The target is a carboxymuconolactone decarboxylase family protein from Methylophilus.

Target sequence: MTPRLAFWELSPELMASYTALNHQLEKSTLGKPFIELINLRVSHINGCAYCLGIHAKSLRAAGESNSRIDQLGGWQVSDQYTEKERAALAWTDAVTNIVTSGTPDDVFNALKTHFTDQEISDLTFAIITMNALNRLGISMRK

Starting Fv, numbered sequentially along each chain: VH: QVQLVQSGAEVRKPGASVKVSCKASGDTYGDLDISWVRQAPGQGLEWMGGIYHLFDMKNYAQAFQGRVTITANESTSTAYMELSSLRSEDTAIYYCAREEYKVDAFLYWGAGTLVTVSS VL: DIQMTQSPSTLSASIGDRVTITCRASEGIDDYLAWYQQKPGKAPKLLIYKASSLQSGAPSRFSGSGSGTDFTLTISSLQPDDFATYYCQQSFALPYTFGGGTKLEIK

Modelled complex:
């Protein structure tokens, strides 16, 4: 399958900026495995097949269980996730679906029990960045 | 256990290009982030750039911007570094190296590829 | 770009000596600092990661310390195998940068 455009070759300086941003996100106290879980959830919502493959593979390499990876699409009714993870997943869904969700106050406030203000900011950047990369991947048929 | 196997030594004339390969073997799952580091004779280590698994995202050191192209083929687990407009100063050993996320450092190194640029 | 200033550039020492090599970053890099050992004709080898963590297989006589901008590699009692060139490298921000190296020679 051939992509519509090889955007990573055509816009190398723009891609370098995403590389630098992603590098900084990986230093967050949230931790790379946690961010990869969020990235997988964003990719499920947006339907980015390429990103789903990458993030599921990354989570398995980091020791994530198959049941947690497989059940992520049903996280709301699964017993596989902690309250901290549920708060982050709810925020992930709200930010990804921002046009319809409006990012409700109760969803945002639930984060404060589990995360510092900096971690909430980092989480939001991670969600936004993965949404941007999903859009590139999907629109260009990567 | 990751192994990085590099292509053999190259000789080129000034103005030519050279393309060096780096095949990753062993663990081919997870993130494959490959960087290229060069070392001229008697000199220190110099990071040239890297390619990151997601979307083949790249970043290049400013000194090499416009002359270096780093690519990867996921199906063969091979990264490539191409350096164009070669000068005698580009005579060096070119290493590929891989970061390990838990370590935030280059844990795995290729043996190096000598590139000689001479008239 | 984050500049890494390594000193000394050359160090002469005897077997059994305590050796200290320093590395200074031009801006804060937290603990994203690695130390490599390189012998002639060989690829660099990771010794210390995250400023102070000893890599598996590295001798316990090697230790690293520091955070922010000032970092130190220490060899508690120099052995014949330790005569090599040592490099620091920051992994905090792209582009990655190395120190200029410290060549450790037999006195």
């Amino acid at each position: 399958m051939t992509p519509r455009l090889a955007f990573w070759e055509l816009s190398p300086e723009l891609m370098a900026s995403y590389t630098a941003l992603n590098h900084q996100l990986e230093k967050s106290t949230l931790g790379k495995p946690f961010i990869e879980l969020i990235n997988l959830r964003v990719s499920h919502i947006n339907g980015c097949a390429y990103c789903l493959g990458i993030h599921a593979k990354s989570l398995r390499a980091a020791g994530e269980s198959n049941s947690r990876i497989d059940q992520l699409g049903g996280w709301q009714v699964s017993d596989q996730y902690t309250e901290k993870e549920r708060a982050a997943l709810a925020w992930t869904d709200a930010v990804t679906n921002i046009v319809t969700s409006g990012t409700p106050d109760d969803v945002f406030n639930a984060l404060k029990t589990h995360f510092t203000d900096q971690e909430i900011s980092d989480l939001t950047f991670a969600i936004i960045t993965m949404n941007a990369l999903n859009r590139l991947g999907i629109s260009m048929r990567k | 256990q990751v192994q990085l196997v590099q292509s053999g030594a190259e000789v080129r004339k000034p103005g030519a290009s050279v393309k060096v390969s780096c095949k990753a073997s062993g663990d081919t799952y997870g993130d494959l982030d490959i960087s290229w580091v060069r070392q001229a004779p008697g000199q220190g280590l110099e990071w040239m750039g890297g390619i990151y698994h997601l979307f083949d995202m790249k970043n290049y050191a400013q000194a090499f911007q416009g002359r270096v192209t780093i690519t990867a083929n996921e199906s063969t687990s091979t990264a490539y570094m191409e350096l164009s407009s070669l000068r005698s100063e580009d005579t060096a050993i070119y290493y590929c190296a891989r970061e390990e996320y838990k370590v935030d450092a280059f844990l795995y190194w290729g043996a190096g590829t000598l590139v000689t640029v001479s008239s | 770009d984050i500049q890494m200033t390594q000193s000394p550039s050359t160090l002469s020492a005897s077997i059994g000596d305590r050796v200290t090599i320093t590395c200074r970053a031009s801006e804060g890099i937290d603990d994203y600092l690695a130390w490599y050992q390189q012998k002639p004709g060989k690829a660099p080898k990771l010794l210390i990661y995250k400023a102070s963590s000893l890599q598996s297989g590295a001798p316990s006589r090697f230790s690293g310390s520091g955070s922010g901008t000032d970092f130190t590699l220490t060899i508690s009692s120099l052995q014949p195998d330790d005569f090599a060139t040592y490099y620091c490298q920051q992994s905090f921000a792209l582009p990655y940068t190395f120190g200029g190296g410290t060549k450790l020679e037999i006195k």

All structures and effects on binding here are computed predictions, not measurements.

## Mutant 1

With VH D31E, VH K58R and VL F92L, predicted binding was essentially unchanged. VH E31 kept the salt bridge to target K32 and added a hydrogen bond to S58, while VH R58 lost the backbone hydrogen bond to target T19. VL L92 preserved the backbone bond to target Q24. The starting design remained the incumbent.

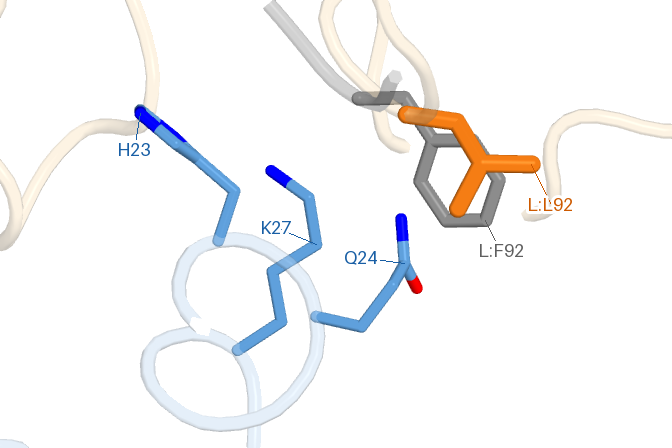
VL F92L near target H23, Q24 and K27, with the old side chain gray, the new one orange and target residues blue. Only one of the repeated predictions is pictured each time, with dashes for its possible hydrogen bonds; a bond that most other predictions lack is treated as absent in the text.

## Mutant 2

• • •

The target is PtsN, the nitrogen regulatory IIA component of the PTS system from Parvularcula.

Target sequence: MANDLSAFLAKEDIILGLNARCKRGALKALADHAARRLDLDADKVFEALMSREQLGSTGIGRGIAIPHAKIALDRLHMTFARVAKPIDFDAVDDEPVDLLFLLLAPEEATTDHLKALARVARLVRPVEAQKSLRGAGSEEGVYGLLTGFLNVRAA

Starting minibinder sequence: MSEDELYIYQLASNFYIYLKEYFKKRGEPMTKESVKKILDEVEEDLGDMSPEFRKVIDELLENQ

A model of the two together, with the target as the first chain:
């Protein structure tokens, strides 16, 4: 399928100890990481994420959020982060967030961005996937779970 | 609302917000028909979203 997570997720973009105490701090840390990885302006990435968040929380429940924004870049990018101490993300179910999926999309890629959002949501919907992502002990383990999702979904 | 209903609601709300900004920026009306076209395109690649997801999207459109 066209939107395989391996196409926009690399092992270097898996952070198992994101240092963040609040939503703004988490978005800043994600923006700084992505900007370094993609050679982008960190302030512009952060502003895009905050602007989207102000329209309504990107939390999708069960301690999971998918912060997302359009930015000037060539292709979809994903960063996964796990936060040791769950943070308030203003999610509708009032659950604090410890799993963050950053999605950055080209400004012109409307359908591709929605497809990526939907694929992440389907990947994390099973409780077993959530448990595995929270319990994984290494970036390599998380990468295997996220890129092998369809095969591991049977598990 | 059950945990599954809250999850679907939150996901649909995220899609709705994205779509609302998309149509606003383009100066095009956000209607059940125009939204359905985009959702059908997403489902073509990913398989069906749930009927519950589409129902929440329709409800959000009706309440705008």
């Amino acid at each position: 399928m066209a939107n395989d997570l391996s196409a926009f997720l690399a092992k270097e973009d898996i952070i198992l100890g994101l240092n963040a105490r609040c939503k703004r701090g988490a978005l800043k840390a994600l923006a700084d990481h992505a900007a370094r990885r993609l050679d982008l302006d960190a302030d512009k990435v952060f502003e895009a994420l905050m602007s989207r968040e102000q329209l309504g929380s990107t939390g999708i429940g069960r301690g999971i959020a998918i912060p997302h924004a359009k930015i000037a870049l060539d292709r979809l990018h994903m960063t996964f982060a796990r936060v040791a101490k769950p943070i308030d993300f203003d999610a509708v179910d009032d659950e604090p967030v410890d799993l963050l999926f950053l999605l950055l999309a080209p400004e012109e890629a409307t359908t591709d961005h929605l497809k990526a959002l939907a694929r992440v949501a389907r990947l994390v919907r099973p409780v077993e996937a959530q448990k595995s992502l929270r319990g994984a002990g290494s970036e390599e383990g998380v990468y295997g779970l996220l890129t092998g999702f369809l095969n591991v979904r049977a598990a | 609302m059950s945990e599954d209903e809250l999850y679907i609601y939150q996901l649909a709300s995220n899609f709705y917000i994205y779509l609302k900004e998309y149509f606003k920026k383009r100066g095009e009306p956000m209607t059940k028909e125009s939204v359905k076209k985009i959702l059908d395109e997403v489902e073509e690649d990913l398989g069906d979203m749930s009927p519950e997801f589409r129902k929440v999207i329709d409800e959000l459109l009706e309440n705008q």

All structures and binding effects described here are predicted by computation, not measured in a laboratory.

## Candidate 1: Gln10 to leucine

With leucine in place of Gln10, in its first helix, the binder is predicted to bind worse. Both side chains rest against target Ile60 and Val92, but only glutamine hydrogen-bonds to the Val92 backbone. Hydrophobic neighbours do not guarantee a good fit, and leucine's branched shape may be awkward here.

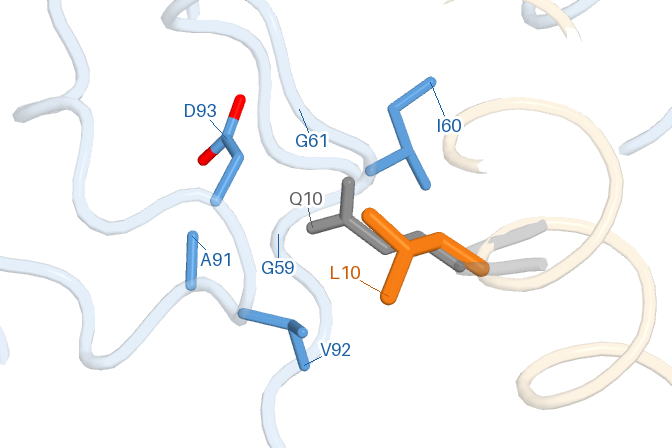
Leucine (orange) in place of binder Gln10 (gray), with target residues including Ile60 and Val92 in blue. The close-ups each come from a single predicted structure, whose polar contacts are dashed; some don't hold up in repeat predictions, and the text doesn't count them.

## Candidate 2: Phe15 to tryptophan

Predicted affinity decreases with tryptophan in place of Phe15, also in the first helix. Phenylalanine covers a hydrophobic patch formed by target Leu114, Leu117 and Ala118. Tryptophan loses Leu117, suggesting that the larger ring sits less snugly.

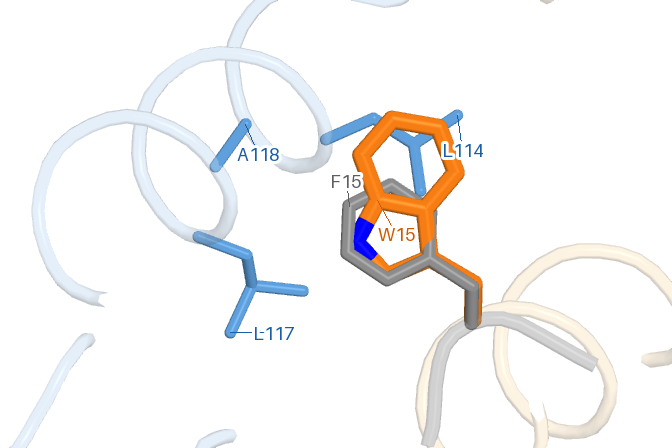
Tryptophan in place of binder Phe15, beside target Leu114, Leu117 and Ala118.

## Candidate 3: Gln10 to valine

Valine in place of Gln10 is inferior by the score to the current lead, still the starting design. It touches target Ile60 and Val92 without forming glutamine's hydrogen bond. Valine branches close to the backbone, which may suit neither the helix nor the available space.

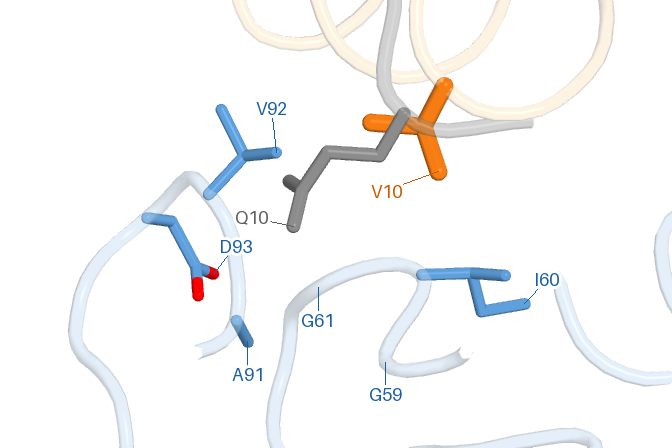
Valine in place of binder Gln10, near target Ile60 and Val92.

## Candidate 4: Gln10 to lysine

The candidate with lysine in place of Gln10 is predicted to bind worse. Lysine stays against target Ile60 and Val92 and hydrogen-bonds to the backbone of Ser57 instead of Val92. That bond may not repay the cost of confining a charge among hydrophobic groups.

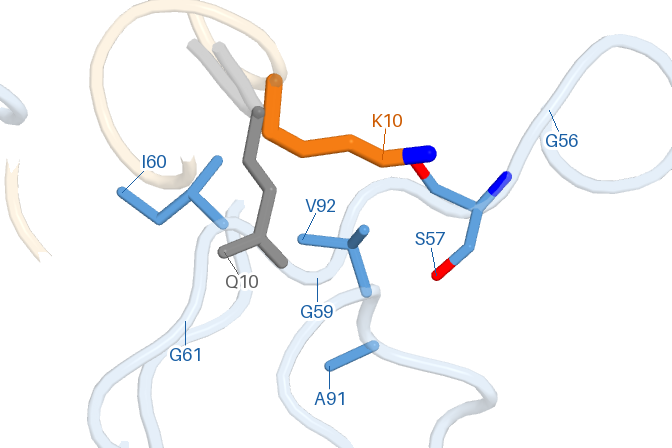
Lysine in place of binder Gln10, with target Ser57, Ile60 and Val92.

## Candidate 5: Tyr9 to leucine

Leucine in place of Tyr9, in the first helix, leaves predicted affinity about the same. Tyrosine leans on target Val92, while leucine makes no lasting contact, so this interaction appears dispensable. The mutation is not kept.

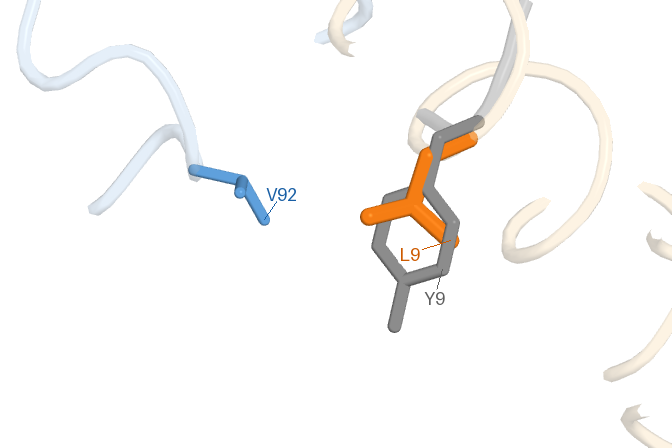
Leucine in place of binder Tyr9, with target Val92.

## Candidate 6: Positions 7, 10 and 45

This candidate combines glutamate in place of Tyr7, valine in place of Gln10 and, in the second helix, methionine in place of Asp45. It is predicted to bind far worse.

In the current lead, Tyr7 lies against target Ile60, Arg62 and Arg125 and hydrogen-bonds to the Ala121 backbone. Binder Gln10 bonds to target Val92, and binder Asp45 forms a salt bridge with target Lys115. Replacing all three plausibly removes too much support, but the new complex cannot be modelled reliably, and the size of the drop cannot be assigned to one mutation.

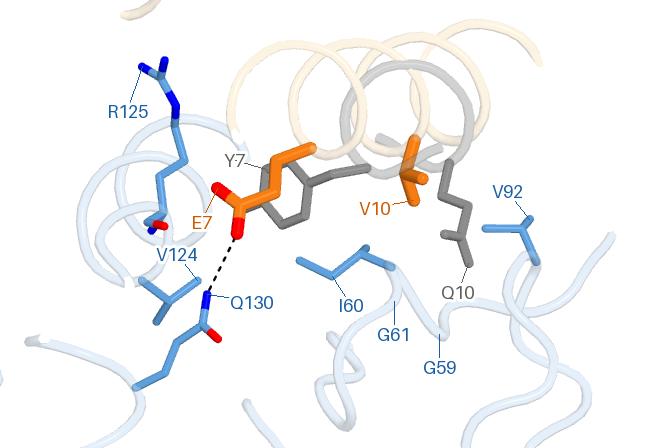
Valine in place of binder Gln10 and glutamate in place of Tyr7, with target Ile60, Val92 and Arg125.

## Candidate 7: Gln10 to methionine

• • •

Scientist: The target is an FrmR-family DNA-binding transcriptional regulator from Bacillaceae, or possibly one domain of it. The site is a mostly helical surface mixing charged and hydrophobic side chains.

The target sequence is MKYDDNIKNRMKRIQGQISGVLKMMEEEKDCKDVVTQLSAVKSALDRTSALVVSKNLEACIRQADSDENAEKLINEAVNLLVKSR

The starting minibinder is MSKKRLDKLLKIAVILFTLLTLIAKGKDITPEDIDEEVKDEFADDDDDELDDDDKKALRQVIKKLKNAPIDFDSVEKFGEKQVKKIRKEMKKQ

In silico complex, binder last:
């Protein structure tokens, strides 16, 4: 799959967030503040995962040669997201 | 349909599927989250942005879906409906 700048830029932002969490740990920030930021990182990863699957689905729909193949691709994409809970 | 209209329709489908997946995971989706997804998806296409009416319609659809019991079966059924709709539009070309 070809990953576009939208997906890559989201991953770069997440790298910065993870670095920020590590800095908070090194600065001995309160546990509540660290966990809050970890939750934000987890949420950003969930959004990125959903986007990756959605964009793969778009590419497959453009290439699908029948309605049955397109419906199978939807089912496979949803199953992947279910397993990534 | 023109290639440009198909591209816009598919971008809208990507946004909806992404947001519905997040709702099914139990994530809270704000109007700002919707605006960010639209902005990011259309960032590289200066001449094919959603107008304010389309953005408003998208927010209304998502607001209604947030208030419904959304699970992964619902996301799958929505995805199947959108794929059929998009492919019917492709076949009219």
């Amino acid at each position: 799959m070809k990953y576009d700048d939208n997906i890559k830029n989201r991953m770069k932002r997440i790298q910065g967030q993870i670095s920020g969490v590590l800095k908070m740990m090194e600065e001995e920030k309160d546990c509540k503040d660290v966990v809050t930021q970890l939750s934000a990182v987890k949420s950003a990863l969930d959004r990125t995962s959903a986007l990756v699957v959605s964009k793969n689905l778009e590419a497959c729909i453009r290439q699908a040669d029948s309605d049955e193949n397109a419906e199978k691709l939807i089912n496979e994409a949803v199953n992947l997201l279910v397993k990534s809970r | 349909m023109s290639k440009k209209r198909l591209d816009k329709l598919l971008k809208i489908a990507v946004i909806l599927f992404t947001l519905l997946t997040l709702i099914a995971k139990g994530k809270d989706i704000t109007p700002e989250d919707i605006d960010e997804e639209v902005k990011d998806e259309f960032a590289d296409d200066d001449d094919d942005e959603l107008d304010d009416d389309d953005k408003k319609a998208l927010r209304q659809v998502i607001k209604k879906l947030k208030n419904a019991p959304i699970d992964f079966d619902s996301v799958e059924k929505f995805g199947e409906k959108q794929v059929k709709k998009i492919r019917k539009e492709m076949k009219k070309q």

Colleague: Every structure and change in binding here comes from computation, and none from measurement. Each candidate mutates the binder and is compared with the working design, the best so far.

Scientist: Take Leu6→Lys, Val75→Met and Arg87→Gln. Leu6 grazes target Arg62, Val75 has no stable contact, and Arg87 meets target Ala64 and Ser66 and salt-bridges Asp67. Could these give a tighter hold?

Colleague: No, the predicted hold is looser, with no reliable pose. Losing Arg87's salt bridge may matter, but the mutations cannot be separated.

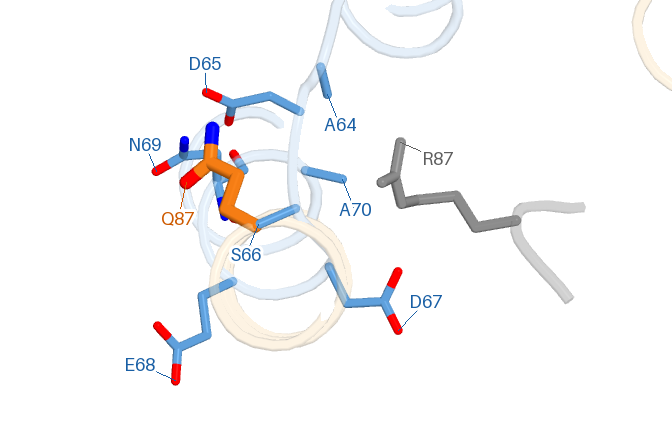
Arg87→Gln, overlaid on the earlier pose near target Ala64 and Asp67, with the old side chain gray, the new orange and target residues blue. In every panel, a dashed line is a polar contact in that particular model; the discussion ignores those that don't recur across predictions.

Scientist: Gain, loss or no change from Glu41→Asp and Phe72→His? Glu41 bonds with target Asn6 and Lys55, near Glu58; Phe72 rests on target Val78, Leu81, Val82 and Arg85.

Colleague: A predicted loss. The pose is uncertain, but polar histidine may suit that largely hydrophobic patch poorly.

• • •

Work order: Where the string "minibinder" shows up in the listing above, copy the line that holds it.

Written answer:
Starting minibinder sequence: MSEDELYIYQLASNFYIYLKEYFKKRGEPMTKESVKKILDEVEEDLGDMSPEFRKVIDELLENQ
The starting minibinder is MSKKRLDKLLKIAVILFTLLTLIAKGKDITPEDIDEEVKDEFADDDDDELDDDDKKALRQVIKKLKNAPIDFDSVEKFGEKQVKKIRKEMKKQ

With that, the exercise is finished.